Two New Vaccines Protect Mice From Zika Virus Infection

Two new experimental vaccines protect mice against the Zika virus, a study out Tuesday shows.

Researchers from governments, academic labs, and biopharma companies have been rushing to develop Zika vaccines since global health experts started warningabout the previously unknown dangers wrought by the mosquito-borne virus,  including serious birth defects. Just last week, the Food and Drug Administration approved the first human testing of a Zika vaccine candidate from the company Inovio Pharmaceuticals.

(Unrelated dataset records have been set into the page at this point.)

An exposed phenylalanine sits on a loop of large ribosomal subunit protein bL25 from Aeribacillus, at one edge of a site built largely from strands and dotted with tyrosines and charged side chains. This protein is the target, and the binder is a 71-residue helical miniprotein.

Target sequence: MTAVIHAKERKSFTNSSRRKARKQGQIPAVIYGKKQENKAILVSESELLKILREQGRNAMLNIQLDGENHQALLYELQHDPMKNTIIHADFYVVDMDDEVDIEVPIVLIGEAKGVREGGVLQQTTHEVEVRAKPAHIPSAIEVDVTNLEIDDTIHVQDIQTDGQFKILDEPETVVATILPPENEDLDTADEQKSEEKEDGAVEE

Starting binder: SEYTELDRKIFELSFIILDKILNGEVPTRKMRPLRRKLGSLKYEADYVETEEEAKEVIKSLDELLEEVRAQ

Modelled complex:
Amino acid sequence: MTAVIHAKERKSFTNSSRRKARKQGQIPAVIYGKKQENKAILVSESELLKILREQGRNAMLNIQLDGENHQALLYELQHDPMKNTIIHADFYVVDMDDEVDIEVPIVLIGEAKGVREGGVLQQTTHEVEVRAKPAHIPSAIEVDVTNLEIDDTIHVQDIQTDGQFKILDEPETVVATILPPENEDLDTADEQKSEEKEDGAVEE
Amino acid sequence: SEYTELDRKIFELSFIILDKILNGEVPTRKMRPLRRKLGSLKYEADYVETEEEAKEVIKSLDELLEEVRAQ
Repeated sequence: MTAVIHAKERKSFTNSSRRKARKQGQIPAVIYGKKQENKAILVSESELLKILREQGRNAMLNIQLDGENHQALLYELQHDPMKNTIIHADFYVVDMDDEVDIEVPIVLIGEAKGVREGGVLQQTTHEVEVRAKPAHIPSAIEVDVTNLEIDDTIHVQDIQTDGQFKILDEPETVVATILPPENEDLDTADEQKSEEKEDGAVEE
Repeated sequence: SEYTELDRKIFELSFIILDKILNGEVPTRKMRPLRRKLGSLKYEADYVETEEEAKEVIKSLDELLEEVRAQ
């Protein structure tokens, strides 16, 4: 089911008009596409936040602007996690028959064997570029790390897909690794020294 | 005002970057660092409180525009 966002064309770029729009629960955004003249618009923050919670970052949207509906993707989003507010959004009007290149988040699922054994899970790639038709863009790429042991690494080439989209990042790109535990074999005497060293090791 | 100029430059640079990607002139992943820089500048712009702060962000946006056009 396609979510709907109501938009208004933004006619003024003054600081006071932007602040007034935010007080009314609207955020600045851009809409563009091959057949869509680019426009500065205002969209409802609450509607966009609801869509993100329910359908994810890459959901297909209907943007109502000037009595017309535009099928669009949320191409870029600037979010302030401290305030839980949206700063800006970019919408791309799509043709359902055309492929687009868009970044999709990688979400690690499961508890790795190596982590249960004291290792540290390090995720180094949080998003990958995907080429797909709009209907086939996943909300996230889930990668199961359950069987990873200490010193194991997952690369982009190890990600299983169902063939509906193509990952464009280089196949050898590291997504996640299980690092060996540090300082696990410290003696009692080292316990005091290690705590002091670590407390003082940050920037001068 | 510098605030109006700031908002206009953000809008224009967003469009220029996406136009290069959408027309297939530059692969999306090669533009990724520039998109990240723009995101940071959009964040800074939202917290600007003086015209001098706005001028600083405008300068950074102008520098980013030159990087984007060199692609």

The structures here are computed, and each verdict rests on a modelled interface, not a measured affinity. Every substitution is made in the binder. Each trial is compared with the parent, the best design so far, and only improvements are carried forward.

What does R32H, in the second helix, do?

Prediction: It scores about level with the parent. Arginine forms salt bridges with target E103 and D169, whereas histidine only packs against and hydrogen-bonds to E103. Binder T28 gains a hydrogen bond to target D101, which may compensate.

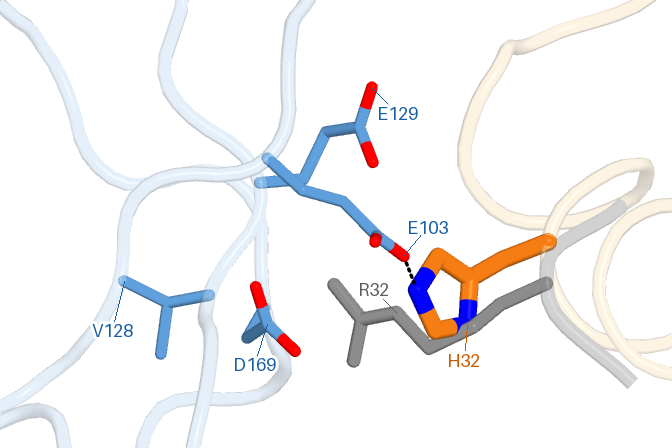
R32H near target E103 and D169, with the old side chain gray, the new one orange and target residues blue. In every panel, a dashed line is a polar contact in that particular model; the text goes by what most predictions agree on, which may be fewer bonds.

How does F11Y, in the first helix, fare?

For the new study, which was published in the journal Nature, scientists tested two kinds of vaccine on mice — one made from DNA and one from an inactivated form of the virus. With one dose, both vaccines prompted the creation of antibodies that shielded the animals from becoming infected when they were exposed to the virus.

“The protection was striking,” said senior author Dr. Dan Barouch, the director of the Center for Virology and Vaccine Research at Beth Israel Deaconess Medical Center in Boston.

Just because the vaccines worked in mice does not mean they will work in people. And even if the vaccines are ultimately successful, they still have to be tested in other animals and small groups of people before they could be deployed widely. Complicating the challenge is that the main goal of any vaccine will be to protect pregnant women — so the inoculation will have to pass rigorous safety tests.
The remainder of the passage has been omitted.